Directions
Which of the lines below contain the string "NAEAERVIKSFFDELTDLFGDKLAGSFSMLNRIAVERGLGNAKAFSLLFDALSEELEELGEFKSDEQKARMKDIYEEKLAELEAVDAAN"? Pull each one out of the data.

Information supplied
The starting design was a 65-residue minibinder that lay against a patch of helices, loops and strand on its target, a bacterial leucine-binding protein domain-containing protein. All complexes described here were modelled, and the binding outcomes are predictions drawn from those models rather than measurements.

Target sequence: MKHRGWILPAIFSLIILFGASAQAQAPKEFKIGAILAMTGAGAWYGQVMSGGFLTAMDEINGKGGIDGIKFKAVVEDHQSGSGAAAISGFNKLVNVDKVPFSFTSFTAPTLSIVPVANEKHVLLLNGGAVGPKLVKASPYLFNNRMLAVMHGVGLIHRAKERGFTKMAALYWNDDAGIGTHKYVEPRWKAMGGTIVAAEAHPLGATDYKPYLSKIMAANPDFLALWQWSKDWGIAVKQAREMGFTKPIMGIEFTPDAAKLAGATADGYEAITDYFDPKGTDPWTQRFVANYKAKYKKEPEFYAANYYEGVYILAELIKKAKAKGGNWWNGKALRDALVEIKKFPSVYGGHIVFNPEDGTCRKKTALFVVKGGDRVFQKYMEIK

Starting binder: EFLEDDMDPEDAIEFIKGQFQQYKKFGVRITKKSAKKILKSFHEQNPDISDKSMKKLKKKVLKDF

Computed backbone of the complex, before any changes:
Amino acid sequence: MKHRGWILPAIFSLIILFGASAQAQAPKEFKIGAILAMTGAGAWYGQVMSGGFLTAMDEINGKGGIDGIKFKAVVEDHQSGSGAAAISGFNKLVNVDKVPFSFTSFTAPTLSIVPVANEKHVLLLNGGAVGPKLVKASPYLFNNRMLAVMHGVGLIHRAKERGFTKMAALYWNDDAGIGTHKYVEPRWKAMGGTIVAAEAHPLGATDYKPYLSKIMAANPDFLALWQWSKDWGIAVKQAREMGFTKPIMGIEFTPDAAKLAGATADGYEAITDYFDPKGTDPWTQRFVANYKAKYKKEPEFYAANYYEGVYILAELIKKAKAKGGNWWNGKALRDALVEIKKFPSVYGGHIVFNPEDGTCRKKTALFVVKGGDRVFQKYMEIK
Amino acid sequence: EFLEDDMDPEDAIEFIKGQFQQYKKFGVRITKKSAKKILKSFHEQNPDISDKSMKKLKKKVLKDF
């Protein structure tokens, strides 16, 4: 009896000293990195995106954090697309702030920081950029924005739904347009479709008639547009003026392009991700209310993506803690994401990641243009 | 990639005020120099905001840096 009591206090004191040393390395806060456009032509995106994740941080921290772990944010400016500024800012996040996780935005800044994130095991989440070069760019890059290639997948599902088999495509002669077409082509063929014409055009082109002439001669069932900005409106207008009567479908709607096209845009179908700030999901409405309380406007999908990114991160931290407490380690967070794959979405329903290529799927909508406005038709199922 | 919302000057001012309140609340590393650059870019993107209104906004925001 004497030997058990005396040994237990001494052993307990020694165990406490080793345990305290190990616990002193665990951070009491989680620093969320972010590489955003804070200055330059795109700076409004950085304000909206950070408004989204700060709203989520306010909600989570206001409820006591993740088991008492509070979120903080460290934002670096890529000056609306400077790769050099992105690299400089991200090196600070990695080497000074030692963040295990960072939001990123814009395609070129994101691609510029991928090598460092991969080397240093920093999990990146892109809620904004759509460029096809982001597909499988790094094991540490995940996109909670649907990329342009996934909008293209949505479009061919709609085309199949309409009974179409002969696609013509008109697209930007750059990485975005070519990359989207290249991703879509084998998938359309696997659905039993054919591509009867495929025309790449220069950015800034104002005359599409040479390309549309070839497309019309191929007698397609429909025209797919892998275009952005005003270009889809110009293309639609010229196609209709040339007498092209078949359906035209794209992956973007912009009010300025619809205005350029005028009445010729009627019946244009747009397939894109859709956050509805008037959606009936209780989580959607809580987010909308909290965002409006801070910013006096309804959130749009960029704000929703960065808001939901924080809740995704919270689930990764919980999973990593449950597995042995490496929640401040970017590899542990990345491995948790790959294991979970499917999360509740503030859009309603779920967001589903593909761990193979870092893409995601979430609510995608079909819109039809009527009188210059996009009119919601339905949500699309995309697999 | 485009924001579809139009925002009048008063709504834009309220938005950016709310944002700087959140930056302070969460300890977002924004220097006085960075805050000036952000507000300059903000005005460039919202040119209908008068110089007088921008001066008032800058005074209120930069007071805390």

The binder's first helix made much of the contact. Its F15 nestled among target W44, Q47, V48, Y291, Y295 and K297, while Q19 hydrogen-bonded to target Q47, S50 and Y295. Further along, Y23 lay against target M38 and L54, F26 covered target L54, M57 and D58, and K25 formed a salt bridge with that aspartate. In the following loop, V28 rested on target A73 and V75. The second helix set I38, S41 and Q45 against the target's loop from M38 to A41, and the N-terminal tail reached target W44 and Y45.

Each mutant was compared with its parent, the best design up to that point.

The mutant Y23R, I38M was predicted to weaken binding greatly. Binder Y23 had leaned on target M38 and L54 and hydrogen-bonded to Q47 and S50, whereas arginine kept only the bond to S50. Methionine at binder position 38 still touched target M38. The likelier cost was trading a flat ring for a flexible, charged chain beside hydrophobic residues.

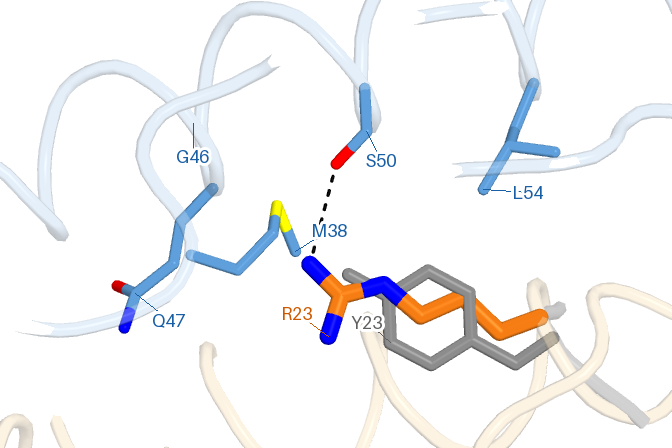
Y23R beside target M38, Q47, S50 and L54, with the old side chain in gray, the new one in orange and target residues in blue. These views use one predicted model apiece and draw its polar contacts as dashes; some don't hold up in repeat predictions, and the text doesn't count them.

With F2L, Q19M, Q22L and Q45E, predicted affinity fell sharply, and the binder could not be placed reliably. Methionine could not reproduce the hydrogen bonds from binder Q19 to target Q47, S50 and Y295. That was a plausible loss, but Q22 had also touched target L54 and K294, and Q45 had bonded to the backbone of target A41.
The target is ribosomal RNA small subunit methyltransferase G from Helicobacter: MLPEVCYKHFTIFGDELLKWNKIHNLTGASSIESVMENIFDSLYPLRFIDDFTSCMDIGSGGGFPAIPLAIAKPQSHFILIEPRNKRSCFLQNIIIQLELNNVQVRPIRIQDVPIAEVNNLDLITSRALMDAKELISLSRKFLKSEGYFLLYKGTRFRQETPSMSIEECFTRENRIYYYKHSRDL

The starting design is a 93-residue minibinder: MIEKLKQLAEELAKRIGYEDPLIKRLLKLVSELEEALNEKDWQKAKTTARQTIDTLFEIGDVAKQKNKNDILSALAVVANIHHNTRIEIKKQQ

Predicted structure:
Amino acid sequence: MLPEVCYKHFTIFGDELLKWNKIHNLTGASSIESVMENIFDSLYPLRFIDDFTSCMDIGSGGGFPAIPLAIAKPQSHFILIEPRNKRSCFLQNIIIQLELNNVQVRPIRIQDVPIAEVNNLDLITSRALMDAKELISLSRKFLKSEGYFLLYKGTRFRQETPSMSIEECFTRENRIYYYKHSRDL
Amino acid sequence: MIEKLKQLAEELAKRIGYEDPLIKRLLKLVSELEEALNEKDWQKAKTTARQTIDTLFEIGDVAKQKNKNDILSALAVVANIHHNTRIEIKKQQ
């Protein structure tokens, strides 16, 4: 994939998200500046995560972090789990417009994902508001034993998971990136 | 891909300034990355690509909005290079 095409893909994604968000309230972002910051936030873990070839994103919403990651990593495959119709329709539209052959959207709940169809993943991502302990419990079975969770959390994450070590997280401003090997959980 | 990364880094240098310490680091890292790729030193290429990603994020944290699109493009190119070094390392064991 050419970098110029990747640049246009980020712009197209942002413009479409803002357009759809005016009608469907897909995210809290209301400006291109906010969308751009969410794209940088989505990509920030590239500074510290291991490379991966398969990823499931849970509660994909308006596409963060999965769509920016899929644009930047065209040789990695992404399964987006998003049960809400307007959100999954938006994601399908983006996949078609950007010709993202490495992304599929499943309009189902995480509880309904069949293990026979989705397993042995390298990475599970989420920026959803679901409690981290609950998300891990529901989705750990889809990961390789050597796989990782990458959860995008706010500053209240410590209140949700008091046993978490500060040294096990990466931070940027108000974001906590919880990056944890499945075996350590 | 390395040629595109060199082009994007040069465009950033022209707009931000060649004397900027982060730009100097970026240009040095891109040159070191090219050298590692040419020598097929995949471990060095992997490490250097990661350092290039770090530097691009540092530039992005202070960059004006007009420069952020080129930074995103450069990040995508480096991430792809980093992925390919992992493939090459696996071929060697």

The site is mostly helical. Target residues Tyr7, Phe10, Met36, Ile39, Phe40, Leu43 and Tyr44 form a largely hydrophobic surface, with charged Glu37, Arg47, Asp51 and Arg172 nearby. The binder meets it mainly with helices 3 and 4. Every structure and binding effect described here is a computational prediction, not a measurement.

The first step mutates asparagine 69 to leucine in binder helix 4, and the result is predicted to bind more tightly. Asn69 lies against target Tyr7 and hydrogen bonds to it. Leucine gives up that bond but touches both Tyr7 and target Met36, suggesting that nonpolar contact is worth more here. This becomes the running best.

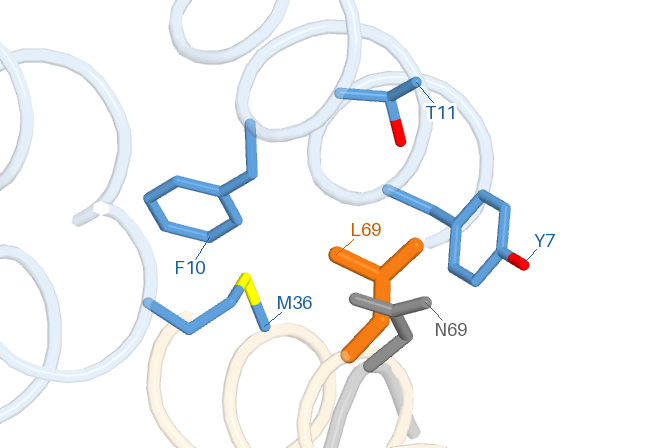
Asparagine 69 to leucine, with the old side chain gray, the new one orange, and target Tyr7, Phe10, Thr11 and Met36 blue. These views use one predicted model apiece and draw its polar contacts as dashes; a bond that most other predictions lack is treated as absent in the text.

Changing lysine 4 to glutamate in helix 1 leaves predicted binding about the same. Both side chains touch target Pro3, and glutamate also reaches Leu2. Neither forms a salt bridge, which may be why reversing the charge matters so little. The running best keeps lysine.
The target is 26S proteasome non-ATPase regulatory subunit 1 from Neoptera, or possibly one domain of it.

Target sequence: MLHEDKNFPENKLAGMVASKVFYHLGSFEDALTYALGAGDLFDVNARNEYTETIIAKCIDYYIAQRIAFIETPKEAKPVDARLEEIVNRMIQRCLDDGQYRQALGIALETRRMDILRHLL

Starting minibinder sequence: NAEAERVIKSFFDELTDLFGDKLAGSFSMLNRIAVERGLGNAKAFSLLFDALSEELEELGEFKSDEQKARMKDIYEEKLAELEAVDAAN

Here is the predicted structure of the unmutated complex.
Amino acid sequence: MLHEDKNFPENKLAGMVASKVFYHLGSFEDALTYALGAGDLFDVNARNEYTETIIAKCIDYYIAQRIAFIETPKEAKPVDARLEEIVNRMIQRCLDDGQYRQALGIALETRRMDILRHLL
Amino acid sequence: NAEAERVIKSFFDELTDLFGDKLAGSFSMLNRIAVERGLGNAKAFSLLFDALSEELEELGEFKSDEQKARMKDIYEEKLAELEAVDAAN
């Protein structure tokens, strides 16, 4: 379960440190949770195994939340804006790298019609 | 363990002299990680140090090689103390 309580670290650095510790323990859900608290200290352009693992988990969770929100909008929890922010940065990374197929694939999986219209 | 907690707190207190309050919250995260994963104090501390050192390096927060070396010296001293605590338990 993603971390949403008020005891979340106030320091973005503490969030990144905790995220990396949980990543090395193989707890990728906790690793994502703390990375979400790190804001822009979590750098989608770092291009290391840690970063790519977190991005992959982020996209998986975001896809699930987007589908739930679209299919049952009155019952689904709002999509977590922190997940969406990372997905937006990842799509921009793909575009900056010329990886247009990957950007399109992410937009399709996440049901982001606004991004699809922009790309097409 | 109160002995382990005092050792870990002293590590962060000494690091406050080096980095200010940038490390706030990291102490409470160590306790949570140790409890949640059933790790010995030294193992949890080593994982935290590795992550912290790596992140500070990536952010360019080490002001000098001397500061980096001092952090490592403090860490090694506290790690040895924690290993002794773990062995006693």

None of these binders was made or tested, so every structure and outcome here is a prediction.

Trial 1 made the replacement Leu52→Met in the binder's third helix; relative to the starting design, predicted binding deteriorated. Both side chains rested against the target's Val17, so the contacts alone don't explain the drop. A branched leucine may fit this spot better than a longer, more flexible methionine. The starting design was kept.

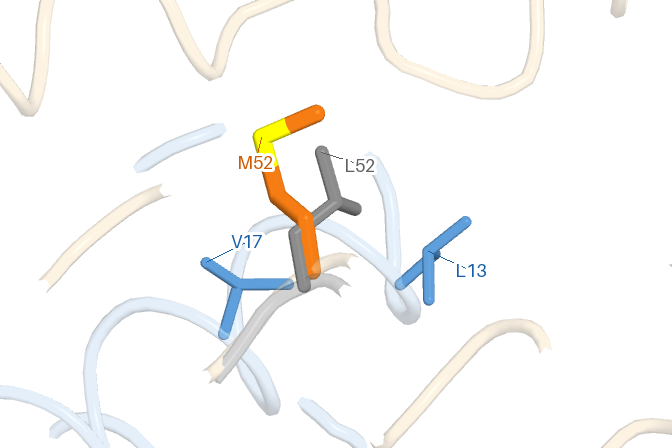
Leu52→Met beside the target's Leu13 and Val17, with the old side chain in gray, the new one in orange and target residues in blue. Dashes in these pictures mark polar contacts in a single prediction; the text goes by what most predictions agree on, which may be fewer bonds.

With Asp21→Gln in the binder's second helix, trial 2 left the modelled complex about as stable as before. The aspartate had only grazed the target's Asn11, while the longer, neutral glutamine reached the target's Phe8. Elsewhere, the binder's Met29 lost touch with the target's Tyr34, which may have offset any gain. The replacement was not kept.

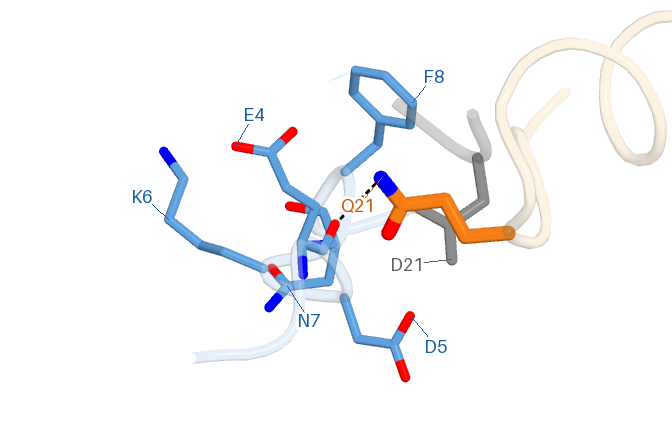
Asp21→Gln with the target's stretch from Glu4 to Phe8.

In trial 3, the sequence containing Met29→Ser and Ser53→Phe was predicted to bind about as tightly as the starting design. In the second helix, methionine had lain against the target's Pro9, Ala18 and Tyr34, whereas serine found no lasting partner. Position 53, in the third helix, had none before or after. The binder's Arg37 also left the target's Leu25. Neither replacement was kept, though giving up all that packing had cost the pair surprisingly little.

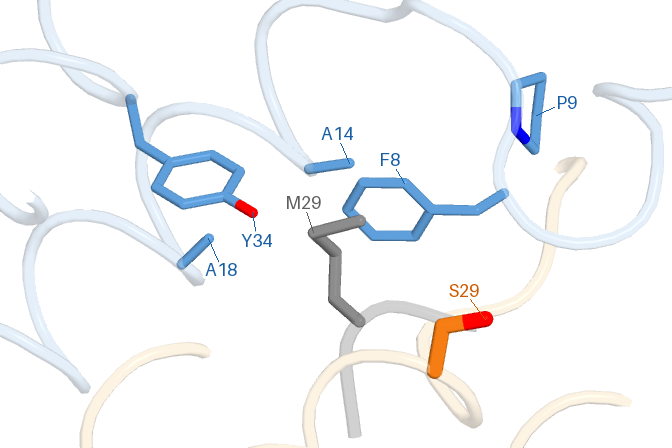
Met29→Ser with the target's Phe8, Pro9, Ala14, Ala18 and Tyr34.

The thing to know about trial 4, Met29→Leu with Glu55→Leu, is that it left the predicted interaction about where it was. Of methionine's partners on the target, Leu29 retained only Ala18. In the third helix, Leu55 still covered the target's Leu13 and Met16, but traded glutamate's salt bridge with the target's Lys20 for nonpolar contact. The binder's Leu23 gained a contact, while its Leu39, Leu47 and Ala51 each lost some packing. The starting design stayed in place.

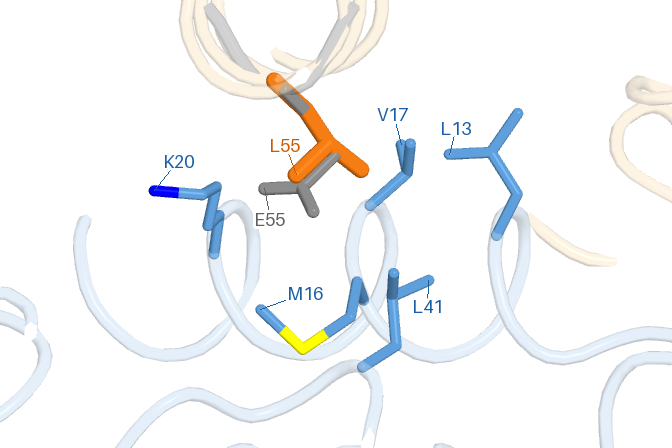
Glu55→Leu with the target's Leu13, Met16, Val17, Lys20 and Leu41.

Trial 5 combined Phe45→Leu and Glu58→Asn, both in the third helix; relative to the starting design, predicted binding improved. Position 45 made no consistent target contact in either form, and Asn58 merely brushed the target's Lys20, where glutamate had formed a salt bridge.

Answer box
Starting minibinder sequence: NAEAERVIKSFFDELTDLFGDKLAGSFSMLNRIAVERGLGNAKAFSLLFDALSEELEELGEFKSDEQKARMKDIYEEKLAELEAVDAAN
Amino acid sequence: NAEAERVIKSFFDELTDLFGDKLAGSFSMLNRIAVERGLGNAKAFSLLFDALSEELEELGEFKSDEQKARMKDIYEEKLAELEAVDAAN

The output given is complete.